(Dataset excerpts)
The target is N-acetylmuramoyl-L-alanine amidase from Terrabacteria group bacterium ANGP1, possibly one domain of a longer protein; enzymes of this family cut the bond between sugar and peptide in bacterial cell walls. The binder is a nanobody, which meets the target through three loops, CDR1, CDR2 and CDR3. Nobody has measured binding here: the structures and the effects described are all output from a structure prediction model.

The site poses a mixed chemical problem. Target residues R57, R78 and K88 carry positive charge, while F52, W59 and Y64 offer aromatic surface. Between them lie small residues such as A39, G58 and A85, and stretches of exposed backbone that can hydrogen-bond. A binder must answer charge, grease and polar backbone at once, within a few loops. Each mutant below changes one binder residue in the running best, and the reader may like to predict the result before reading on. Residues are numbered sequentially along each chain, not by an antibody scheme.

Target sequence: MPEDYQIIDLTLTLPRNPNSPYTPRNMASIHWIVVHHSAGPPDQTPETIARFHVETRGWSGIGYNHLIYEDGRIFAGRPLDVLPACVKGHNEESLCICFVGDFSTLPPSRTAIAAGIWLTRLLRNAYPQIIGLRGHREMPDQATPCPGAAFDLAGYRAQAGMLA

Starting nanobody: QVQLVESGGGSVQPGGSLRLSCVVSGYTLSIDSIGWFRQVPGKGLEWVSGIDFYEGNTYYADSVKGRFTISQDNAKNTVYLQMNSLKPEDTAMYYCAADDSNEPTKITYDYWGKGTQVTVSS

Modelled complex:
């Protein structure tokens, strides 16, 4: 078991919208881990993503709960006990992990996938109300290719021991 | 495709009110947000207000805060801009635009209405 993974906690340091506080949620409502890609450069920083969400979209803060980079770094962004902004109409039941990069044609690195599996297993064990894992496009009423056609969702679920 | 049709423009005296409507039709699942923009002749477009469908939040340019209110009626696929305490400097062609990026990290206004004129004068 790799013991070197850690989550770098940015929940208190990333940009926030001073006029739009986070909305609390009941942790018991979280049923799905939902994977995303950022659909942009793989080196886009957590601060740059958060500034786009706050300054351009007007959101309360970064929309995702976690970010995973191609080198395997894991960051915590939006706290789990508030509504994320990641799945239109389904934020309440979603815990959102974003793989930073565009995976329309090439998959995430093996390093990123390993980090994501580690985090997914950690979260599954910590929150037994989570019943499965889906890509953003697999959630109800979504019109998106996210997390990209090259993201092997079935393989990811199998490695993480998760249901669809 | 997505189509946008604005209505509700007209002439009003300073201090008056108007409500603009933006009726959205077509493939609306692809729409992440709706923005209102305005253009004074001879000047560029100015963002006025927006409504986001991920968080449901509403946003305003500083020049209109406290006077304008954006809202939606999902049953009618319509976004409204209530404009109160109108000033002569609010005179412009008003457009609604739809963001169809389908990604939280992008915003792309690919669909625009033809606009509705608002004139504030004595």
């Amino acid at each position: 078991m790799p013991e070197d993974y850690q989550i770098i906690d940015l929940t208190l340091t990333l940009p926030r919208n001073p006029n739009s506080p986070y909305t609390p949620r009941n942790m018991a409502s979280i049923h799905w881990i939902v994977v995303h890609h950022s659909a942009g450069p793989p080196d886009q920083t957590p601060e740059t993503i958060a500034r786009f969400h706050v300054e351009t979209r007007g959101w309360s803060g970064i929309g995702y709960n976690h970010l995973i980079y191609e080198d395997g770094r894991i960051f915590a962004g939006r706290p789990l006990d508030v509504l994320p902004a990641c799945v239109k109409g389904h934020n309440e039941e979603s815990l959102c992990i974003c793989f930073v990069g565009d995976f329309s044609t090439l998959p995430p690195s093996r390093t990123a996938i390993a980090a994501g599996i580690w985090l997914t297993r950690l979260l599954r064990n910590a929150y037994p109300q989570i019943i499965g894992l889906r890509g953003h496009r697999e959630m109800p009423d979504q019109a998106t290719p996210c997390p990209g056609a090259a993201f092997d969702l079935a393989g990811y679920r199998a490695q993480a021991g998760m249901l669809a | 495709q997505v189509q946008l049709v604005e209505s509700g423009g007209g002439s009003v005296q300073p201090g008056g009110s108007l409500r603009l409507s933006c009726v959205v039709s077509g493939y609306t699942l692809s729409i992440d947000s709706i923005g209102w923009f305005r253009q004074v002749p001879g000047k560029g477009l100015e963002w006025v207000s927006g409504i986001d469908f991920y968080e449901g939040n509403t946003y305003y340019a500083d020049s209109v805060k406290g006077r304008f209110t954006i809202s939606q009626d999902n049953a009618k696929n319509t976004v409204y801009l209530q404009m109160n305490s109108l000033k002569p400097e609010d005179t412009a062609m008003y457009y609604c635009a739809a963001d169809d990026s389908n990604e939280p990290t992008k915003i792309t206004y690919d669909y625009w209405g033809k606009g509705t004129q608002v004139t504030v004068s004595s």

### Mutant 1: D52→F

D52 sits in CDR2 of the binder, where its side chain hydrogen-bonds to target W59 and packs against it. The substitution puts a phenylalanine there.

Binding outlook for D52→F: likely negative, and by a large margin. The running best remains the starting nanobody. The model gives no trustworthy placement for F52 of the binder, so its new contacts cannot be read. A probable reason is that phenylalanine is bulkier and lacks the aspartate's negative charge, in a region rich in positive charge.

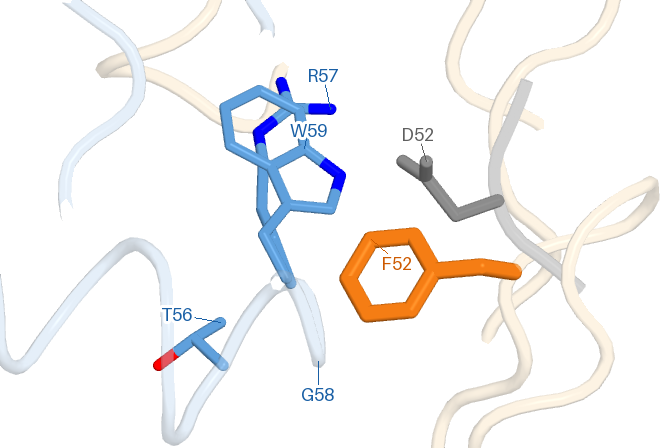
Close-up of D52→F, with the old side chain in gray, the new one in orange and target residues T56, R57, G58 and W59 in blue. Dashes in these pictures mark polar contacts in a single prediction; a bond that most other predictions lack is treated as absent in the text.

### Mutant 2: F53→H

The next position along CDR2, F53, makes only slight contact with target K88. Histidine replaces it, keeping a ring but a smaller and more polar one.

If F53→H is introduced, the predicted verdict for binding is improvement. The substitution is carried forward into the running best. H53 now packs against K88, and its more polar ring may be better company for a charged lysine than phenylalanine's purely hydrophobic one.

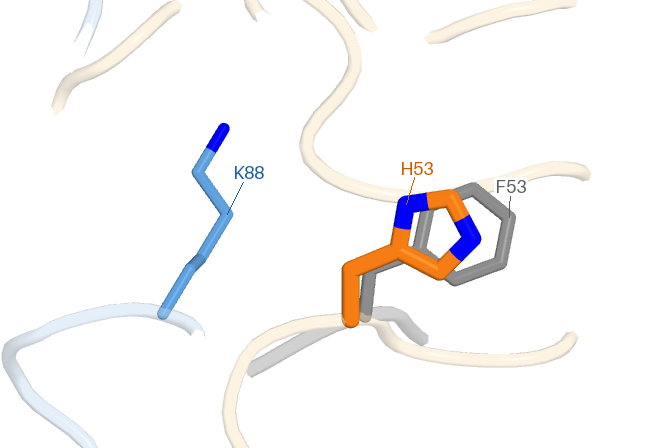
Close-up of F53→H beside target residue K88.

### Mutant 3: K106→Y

---

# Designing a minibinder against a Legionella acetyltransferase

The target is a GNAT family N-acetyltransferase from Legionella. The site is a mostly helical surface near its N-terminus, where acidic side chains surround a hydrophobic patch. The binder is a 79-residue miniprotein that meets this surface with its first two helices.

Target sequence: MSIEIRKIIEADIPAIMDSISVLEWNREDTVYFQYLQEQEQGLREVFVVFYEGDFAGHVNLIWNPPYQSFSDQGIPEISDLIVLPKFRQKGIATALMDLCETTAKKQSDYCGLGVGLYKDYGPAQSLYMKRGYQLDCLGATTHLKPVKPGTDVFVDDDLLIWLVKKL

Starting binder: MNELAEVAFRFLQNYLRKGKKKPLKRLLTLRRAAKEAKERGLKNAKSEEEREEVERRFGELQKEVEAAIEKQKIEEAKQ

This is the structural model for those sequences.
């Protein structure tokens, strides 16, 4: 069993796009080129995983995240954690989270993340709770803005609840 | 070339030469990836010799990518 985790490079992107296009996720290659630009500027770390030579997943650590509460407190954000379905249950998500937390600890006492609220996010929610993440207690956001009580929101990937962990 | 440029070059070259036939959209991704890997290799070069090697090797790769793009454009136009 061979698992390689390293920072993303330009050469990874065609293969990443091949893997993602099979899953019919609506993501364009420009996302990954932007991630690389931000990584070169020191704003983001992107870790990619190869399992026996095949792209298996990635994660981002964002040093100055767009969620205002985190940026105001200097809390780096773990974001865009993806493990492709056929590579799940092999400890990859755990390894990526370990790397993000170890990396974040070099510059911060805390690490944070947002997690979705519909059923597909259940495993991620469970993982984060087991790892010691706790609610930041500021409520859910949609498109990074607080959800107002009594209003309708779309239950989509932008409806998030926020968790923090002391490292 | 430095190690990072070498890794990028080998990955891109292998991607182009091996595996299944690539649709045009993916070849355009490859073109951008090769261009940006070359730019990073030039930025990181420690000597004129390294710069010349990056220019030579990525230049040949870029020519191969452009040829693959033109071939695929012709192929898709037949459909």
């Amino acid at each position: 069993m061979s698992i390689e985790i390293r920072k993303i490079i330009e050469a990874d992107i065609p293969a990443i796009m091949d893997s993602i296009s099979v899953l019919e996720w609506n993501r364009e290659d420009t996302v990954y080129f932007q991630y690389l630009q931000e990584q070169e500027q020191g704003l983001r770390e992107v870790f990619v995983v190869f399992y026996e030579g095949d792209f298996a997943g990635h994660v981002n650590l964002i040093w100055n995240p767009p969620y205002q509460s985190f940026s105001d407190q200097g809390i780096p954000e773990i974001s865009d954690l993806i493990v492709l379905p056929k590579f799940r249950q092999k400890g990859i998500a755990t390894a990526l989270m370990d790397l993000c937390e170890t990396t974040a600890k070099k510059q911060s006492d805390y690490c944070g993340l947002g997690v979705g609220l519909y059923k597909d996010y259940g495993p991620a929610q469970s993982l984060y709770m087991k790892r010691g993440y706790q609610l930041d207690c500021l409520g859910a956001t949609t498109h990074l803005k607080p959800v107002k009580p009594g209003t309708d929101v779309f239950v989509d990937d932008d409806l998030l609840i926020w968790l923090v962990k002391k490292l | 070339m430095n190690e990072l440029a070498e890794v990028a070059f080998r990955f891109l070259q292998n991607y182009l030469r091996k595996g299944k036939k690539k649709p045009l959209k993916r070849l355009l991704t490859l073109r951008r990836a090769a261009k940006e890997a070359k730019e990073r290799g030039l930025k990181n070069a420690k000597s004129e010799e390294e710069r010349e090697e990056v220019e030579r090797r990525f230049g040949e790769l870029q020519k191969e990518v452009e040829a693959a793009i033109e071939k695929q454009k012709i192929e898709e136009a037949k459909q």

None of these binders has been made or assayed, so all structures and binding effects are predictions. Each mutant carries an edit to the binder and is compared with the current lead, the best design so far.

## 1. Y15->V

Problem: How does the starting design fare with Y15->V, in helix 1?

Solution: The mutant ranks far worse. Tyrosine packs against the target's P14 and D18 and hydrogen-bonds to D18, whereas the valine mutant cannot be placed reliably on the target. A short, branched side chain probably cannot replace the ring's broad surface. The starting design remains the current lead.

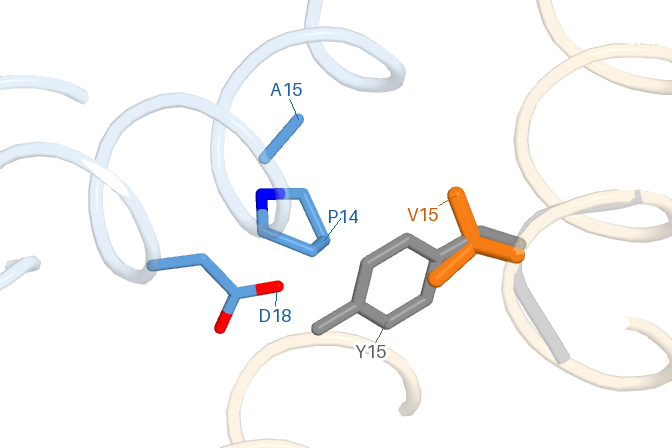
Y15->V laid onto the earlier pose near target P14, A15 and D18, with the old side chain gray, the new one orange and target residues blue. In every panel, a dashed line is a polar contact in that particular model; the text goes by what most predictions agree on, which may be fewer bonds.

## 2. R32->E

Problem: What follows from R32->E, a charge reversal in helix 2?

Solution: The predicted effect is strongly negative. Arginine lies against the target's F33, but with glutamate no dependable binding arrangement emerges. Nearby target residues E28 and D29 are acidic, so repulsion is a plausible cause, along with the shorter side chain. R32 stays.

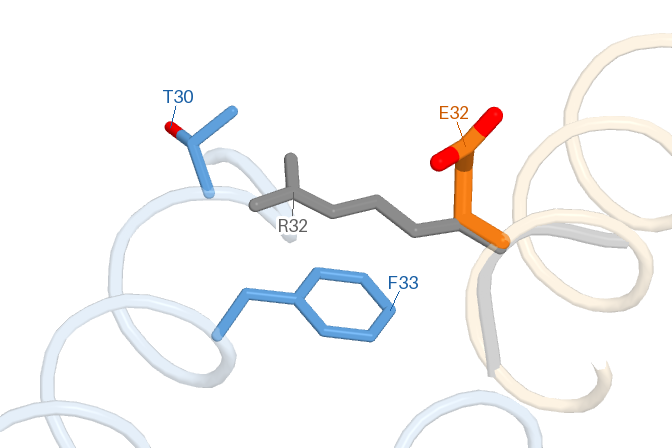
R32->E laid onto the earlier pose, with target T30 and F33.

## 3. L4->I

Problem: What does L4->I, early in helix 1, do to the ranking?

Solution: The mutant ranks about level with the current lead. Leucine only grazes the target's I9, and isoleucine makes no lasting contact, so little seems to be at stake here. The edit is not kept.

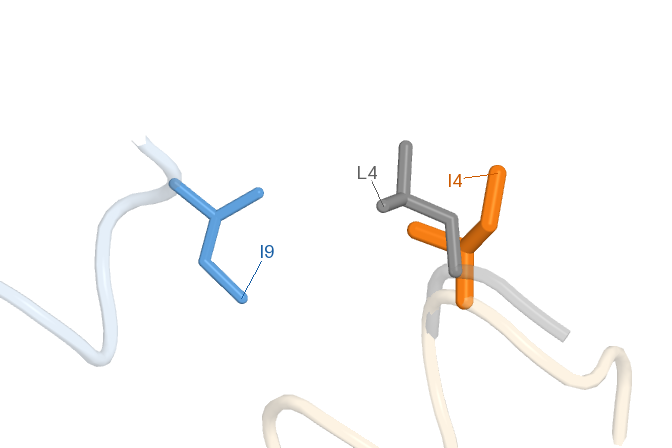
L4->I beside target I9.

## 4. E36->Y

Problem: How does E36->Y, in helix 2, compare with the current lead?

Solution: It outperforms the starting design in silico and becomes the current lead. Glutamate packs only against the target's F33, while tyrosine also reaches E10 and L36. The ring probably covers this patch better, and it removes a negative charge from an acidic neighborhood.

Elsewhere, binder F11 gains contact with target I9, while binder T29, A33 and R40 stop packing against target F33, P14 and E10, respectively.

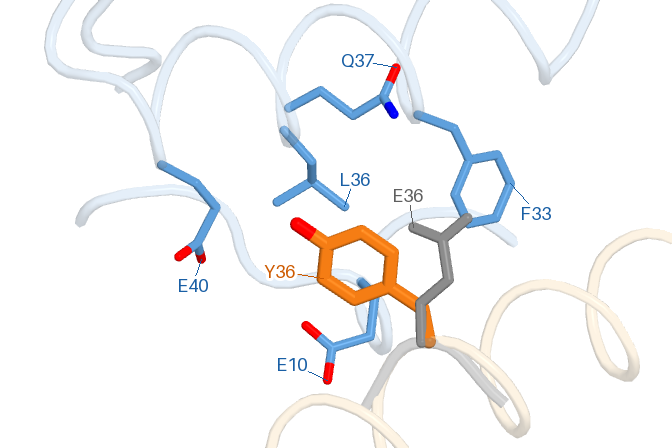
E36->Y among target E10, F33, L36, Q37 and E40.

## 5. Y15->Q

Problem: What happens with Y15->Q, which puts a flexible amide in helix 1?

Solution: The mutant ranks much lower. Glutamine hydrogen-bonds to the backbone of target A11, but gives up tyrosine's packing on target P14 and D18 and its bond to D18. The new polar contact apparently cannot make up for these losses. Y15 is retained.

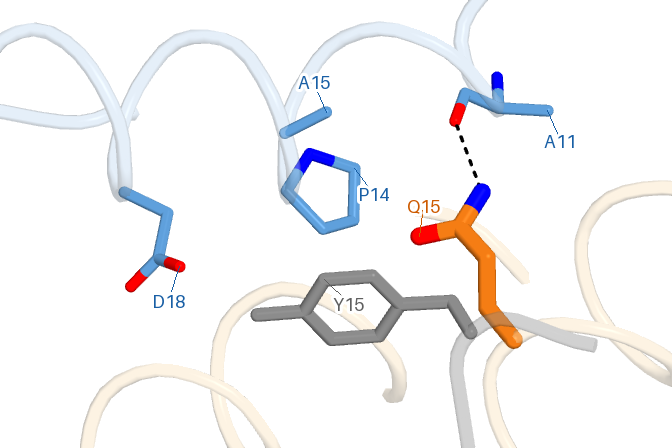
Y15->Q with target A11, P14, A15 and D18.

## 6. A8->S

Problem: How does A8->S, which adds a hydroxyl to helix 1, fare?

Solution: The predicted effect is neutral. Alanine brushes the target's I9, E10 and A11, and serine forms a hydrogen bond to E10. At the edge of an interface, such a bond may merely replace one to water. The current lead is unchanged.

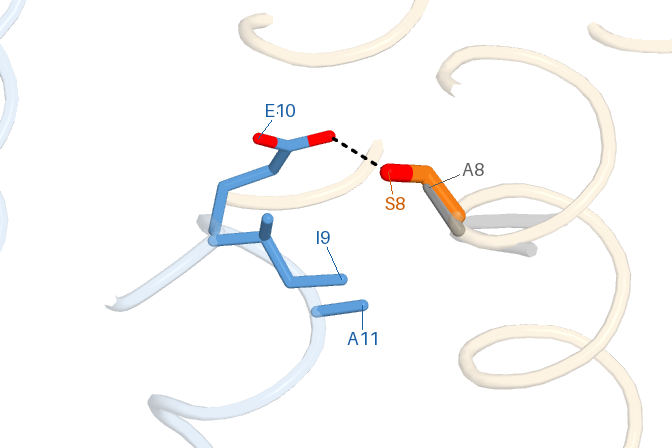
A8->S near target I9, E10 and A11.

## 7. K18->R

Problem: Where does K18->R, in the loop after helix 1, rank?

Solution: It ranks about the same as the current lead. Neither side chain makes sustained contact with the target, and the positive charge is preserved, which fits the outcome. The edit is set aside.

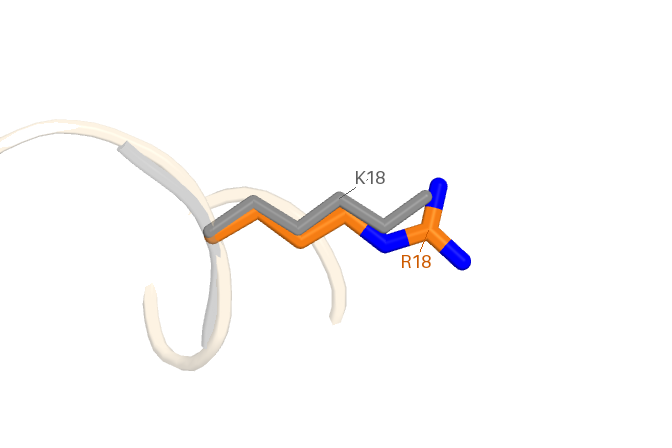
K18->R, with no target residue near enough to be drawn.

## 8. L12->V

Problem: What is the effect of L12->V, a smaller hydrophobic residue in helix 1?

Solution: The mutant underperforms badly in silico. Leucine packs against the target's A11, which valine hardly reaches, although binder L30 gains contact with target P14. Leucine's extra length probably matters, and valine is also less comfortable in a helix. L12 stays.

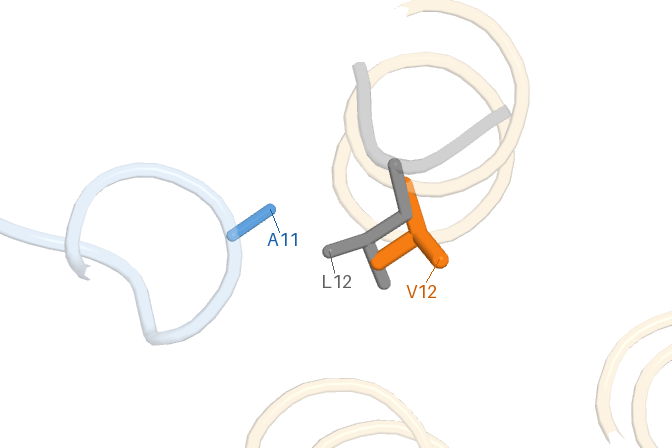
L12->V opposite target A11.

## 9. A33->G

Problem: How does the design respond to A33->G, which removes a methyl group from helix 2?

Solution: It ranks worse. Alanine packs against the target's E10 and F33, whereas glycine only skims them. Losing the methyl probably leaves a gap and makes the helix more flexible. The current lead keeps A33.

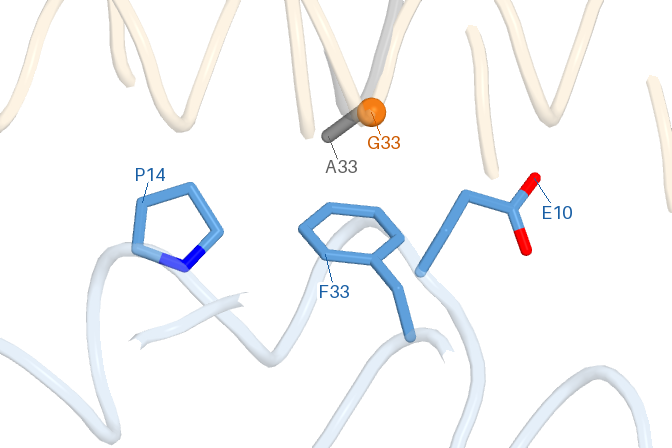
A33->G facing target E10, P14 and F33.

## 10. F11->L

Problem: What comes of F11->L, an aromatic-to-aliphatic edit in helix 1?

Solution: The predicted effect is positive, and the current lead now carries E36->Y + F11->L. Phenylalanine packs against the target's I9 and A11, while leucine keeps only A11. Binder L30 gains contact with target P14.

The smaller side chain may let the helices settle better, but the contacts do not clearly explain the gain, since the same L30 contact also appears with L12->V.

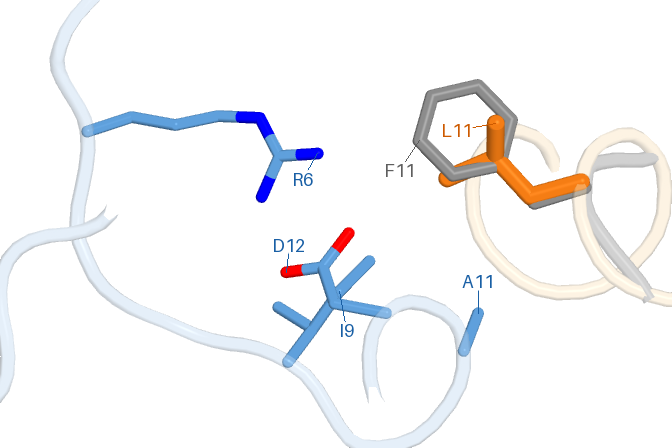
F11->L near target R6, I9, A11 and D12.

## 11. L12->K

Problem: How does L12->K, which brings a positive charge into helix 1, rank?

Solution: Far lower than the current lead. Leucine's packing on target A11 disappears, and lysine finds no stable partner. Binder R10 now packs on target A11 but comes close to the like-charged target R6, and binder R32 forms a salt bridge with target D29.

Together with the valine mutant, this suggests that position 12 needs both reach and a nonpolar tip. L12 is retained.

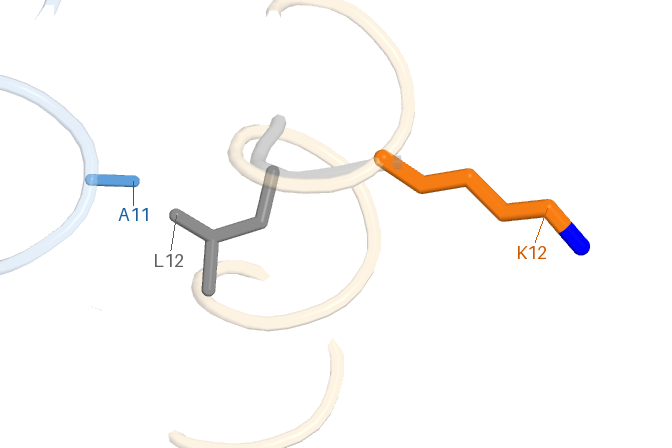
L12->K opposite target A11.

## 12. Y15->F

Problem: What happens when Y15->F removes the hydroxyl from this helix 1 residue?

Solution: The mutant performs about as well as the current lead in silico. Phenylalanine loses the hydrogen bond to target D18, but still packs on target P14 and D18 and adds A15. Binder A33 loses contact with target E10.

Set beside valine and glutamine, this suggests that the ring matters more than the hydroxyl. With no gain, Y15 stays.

> _TASK OBJECTIVE_:
Return every line of the preceding records in which the word "into" appears.

> _ANSWER BELOW_:
If F53→H is introduced, the predicted verdict for binding is improvement. The substitution is carried forward into the running best. H53 now packs against K88, and its more polar ring may be better company for a charged lysine than phenylalanine's purely hydrophobic one.
Problem: How does L12->K, which brings a positive charge into helix 1, rank?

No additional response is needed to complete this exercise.